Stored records
————————

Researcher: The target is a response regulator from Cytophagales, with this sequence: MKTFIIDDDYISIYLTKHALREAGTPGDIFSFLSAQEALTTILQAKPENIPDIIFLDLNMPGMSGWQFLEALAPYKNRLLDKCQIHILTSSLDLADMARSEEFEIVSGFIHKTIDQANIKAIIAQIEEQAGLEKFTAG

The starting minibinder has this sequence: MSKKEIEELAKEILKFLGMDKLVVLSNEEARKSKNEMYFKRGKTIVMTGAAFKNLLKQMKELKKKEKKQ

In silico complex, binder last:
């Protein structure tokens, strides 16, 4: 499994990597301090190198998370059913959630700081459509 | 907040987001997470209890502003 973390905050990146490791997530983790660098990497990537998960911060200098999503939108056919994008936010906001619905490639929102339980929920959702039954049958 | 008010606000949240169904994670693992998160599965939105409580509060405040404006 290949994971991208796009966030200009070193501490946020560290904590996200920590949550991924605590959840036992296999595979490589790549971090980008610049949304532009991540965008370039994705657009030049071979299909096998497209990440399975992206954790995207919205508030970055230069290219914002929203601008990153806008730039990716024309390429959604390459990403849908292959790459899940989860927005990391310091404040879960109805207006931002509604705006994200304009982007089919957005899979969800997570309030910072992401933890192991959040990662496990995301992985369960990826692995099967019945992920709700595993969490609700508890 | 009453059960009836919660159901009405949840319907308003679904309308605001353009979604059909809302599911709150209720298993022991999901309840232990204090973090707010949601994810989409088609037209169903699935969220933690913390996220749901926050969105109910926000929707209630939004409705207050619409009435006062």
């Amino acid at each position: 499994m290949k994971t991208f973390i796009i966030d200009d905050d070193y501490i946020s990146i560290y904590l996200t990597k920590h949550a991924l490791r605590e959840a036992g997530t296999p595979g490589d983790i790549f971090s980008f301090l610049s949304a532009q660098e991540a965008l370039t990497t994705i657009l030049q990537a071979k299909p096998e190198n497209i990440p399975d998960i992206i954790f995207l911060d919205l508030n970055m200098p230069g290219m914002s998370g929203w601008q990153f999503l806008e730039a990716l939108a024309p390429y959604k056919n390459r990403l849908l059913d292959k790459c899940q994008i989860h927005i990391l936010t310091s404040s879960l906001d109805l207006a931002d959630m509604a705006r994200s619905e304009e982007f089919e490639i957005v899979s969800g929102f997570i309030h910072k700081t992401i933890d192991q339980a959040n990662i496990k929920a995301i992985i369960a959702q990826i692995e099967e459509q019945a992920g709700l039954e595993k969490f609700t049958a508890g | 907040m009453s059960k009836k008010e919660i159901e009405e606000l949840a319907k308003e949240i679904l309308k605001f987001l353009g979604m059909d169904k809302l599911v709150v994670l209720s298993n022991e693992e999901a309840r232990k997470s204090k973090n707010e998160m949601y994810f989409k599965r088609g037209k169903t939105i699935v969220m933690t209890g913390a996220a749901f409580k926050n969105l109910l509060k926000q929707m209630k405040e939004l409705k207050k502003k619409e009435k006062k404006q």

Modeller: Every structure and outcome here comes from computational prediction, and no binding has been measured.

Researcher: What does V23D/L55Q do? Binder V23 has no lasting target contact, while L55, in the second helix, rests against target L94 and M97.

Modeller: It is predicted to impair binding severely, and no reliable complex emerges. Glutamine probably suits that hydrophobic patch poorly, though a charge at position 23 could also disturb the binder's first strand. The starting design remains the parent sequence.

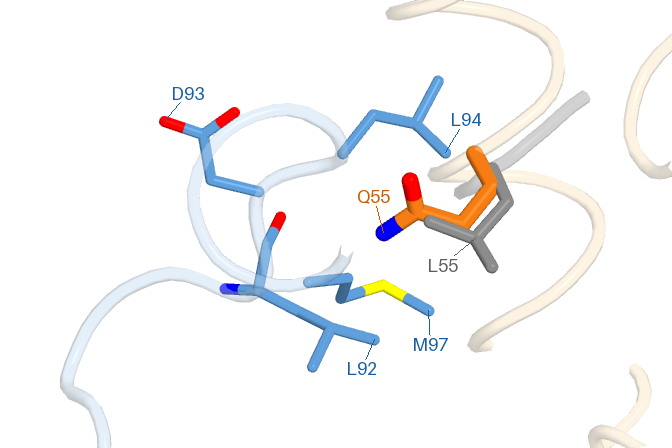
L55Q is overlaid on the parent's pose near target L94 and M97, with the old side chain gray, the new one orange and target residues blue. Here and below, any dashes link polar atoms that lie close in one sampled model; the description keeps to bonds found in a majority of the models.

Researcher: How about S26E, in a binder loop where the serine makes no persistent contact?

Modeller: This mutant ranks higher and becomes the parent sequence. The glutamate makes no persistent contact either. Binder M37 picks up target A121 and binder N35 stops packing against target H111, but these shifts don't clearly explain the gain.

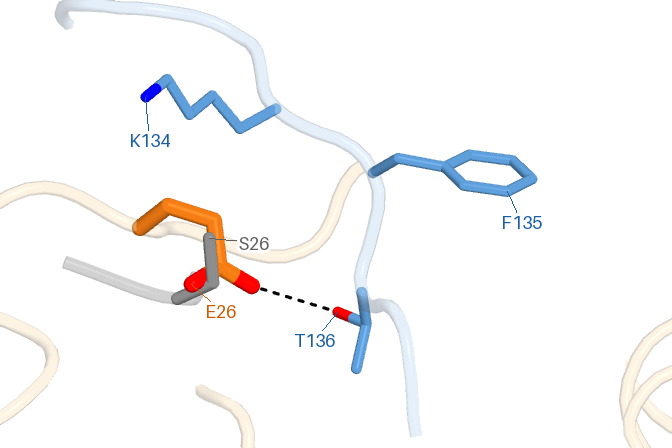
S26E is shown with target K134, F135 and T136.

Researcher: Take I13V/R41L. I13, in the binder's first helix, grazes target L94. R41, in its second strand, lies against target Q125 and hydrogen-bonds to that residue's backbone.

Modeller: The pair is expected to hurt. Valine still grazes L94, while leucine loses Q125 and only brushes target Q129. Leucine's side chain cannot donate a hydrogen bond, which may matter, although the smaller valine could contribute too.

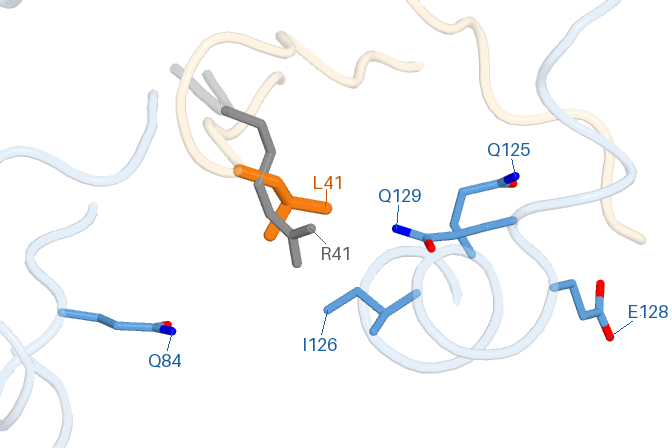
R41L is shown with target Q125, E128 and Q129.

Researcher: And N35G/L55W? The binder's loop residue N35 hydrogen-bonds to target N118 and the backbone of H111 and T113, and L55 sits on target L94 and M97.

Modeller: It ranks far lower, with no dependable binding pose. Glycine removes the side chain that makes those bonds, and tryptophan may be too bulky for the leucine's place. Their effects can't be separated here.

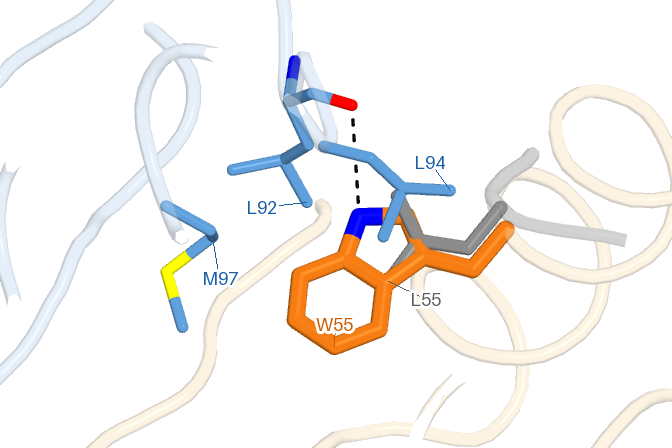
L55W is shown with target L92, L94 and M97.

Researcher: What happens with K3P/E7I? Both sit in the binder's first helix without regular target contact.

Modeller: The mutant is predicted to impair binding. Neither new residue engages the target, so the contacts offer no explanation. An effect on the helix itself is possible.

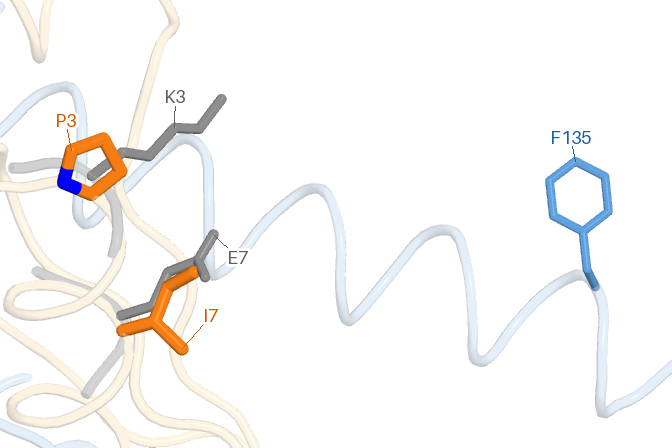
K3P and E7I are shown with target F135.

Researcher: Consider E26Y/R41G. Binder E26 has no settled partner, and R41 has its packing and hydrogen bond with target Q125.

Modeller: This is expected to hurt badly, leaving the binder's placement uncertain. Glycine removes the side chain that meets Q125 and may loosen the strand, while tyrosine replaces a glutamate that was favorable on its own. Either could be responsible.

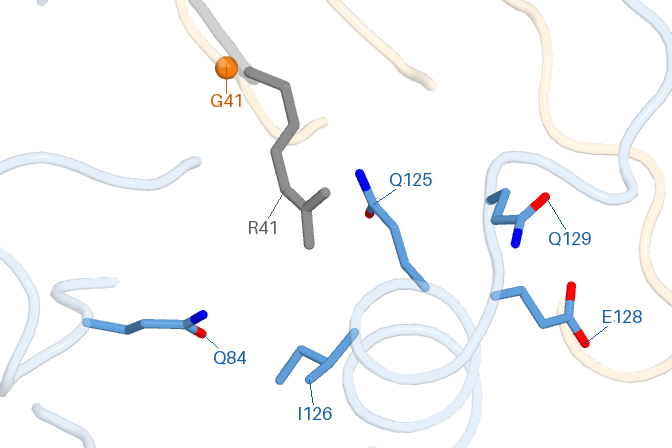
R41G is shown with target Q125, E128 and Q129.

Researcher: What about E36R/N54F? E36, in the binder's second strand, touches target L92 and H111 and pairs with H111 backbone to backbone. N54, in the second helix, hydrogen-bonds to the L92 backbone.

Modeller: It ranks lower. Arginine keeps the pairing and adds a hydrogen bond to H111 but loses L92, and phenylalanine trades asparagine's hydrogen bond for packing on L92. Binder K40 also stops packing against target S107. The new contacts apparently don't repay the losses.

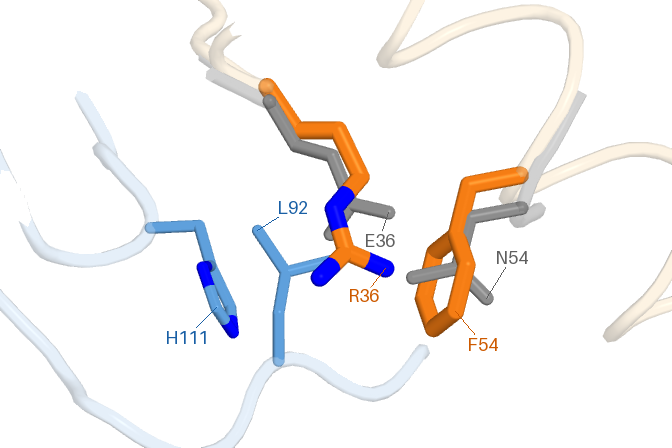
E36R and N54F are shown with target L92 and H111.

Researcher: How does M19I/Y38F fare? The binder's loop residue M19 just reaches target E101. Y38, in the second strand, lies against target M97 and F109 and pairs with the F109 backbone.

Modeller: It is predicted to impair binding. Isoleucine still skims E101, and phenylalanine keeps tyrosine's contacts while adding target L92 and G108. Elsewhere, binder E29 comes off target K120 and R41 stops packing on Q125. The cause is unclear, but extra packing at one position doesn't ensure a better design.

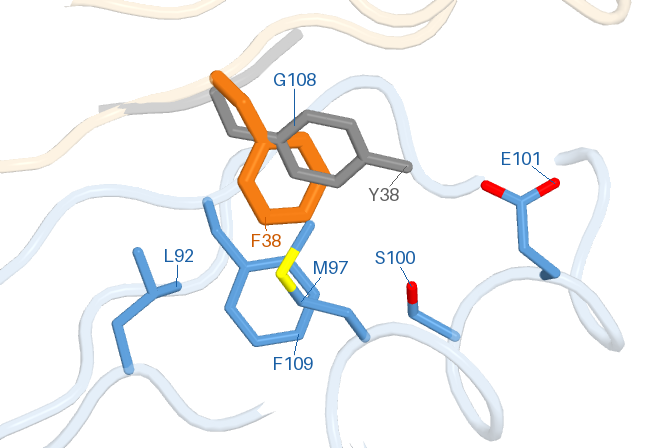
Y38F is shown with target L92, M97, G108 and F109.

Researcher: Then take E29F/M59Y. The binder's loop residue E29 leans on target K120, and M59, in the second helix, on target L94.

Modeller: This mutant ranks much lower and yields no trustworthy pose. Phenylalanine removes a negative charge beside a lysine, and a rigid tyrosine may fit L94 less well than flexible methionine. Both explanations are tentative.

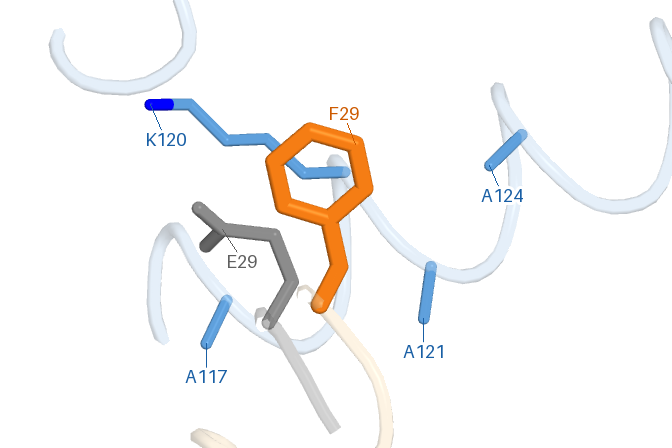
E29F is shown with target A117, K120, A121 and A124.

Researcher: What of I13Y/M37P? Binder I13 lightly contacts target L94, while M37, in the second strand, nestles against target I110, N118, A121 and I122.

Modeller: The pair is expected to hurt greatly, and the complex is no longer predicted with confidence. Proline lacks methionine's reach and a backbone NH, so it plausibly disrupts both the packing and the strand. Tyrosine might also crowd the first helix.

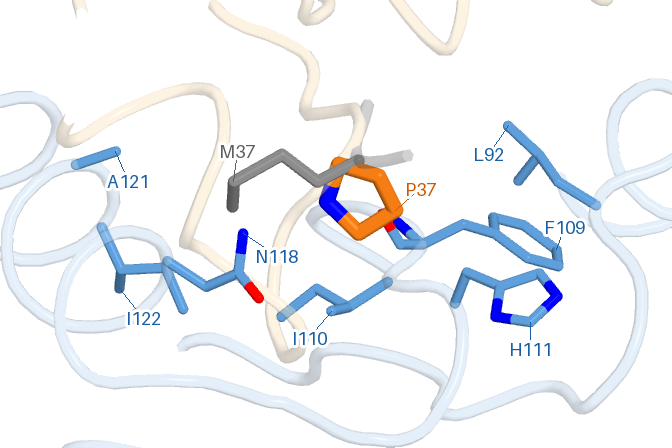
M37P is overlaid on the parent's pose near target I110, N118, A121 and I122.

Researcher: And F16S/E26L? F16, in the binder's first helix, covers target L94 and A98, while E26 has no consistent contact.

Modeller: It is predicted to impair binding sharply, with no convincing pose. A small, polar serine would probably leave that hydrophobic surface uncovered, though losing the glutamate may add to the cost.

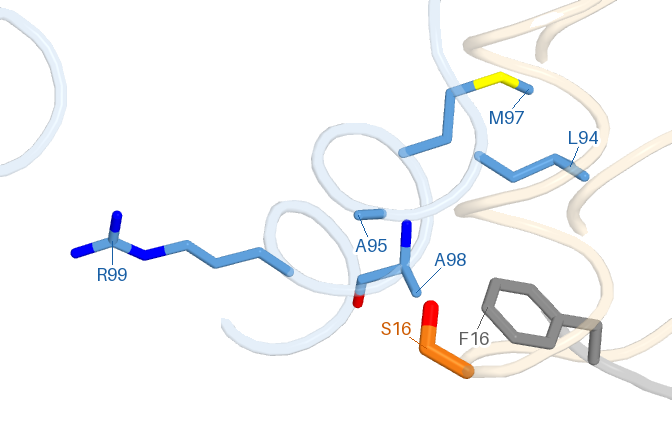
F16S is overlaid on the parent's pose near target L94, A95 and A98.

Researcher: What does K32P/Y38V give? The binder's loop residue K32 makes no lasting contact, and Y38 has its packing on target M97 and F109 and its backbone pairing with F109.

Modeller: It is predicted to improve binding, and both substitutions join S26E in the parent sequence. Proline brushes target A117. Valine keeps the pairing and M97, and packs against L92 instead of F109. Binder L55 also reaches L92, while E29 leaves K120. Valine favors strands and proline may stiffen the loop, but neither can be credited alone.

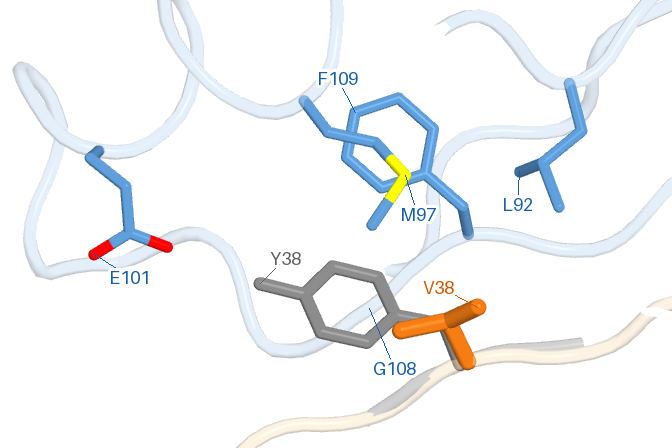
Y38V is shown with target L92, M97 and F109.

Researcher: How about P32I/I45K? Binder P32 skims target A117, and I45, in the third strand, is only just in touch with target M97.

————————

Copy word for word the lines of the records above from the one with "Modeller: This mutant ranks much" up to and including the one with "Researcher: What does K32P/Y38V". Skip the pictures.

Task result →
Modeller: This mutant ranks much lower and yields no trustworthy pose. Phenylalanine removes a negative charge beside a lysine, and a rigid tyrosine may fit L94 less well than flexible methionine. Both explanations are tentative.

E29F is shown with target A117, K120, A121 and A124.

Researcher: What of I13Y/M37P? Binder I13 lightly contacts target L94, while M37, in the second strand, nestles against target I110, N118, A121 and I122.

Modeller: The pair is expected to hurt greatly, and the complex is no longer predicted with confidence. Proline lacks methionine's reach and a backbone NH, so it plausibly disrupts both the packing and the strand. Tyrosine might also crowd the first helix.

M37P is overlaid on the parent's pose near target I110, N118, A121 and I122.

Researcher: And F16S/E26L? F16, in the binder's first helix, covers target L94 and A98, while E26 has no consistent contact.

Modeller: It is predicted to impair binding sharply, with no convincing pose. A small, polar serine would probably leave that hydrophobic surface uncovered, though losing the glutamate may add to the cost.

F16S is overlaid on the parent's pose near target L94, A95 and A98.

Researcher: What does K32P/Y38V give? The binder's loop residue K32 makes no lasting contact, and Y38 has its packing on target M97 and F109 and its backbone pairing with F109.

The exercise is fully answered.